Per Wikipedia, 8.5 vol% of ethanol make the freezing point drop to -3C (26.6F) (more values at at Wikipedia, also a diagram is available below).

enter image description here

Most of the ethanol will be evaporized during cooking, so it's not that much an issue; also 14 vol% is only 6.8 wt%, so the added weight is 6.8%, which sounds like a lot, but still it's 1/15 only. The good thing is that you can get cheap and quite strong alcohol almost anywhere around the world.

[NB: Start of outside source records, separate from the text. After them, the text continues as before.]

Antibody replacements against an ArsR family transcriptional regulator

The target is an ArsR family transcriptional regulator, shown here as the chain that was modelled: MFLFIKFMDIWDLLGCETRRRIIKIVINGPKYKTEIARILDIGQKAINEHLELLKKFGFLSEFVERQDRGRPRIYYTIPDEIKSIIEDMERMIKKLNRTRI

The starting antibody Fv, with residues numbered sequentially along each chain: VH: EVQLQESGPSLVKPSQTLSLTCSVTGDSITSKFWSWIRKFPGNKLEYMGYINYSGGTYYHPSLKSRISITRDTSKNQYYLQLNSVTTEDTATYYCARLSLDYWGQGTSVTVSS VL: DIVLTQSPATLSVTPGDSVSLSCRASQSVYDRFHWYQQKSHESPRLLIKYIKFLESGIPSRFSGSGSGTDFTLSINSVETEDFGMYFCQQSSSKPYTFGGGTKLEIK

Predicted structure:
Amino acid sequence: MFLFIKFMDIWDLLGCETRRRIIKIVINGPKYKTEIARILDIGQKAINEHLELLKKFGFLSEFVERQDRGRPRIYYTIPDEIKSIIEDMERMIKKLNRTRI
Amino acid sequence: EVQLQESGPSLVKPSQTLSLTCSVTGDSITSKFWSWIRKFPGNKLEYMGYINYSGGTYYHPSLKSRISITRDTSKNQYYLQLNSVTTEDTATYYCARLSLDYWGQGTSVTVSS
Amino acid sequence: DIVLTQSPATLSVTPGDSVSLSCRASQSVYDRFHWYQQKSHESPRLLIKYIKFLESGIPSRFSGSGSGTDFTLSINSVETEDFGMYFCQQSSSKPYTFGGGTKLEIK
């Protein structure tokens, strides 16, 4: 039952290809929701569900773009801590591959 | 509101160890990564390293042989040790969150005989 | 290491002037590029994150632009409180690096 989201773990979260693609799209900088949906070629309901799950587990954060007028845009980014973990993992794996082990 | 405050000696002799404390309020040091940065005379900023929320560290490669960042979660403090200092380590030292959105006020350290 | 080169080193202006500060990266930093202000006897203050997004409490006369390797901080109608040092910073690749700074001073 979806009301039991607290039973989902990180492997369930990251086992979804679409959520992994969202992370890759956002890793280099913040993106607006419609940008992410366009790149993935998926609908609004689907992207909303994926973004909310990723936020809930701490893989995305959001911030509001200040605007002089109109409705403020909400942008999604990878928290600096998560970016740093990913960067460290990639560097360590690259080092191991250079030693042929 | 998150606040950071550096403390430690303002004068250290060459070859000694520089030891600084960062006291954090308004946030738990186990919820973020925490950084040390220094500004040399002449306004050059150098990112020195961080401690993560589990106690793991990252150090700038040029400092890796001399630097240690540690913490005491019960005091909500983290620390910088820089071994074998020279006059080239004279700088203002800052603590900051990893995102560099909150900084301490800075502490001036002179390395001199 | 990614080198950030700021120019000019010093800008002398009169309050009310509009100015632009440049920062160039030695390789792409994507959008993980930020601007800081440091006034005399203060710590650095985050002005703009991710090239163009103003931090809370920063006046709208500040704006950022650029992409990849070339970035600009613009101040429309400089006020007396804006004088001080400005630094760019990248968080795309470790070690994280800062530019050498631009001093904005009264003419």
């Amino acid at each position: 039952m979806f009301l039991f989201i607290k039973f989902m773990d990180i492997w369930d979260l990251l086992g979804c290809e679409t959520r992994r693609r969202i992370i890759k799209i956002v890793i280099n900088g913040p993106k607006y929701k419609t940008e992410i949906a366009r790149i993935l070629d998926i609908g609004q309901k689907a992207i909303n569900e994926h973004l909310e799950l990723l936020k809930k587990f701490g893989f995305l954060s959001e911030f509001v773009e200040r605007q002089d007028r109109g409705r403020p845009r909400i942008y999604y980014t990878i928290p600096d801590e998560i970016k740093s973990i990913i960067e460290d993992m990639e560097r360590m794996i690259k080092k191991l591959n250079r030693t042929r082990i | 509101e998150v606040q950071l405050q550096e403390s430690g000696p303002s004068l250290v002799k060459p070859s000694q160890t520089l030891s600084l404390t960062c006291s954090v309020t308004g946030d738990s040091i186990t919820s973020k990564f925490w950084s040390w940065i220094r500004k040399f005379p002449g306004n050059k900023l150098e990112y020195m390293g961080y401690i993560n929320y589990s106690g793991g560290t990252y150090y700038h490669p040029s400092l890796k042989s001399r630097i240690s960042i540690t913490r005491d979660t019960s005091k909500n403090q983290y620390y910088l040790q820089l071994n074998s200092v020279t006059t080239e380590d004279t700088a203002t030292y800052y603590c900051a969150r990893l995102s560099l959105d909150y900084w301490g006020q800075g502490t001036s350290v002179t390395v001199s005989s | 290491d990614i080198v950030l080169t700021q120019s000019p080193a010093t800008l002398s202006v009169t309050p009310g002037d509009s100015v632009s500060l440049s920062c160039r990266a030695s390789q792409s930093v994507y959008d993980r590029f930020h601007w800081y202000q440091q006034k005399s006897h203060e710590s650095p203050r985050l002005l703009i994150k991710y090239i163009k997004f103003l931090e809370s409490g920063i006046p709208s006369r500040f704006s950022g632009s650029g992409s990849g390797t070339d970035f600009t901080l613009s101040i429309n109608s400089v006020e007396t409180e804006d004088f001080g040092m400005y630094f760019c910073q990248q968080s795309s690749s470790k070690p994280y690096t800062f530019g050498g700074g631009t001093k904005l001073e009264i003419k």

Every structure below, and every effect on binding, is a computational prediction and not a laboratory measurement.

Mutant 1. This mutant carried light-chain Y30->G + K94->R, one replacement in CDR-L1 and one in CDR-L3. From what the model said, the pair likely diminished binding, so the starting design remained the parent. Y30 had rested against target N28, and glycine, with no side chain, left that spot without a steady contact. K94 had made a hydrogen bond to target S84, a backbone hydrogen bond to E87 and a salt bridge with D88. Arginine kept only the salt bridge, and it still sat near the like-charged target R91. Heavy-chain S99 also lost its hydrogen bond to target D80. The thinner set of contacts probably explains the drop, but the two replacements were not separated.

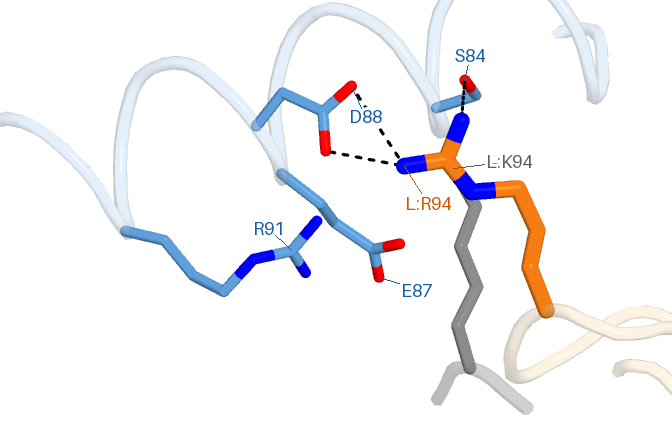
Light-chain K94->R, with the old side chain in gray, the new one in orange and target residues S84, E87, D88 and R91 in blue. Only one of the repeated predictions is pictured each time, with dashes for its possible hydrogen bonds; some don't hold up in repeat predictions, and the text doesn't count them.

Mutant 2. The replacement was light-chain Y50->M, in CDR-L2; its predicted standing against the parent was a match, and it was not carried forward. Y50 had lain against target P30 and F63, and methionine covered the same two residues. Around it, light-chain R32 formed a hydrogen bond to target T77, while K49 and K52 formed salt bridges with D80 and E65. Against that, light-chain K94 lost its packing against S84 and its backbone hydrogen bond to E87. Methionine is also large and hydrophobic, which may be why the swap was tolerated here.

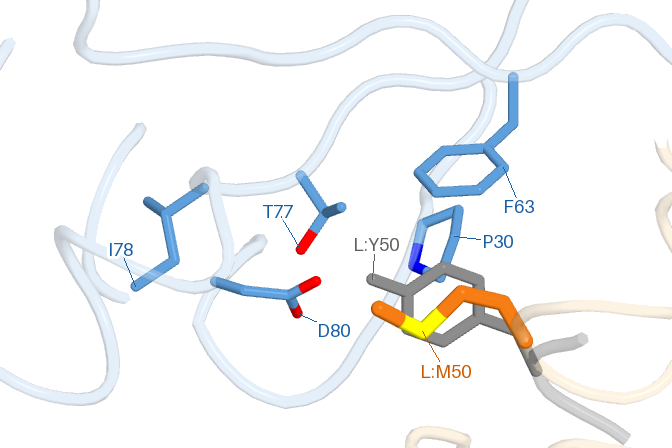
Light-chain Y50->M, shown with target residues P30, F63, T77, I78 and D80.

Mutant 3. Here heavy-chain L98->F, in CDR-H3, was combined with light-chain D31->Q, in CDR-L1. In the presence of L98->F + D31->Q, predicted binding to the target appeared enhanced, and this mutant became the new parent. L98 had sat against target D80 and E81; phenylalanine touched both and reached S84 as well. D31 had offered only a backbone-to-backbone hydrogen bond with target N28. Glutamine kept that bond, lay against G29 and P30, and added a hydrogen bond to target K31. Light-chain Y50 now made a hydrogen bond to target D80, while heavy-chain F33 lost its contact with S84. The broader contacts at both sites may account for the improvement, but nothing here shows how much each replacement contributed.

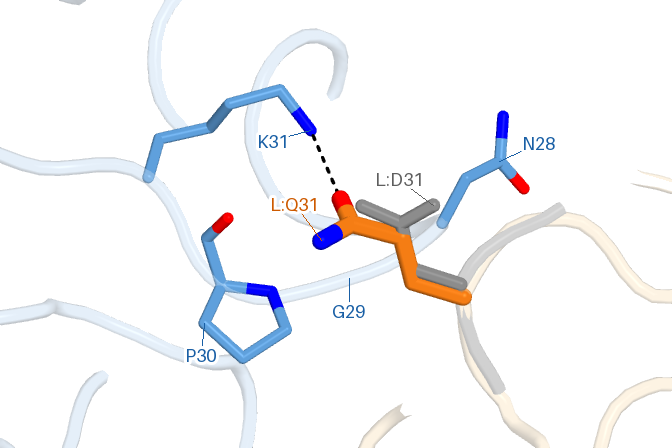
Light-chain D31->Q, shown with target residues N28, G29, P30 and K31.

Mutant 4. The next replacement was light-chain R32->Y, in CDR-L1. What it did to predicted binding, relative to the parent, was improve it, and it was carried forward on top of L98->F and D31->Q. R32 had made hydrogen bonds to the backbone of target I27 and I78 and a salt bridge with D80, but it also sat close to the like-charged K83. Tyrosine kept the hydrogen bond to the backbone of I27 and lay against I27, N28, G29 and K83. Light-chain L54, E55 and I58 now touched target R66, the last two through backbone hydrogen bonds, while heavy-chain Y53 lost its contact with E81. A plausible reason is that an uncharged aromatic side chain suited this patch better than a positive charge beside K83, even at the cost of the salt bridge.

Of course, this has some issues, such as where to get spare alcohol for a longer journey; also, some alcohol will be always left in the solution, no matter how hard you try, which is not good at winter.

Note that you can get a 90% alcohol at special shops, but it can get quite expensive because of the excise tax. Don't buy technical alcohol, it's denaturated, i.e. very disguisting and possibly not really safe to drink.

Salts

Note that you can't really do much with salts. The most efficient salt is NaF (sodium fluoride). However, it is poisonous, lethal dose is around 8g/100kg weight. We can compute that even a huge amount such as 34 grams of NaF in 1 litre of water reduce the freezing point to -3C. However, that's 3.4 wt%, which is freakingly lot.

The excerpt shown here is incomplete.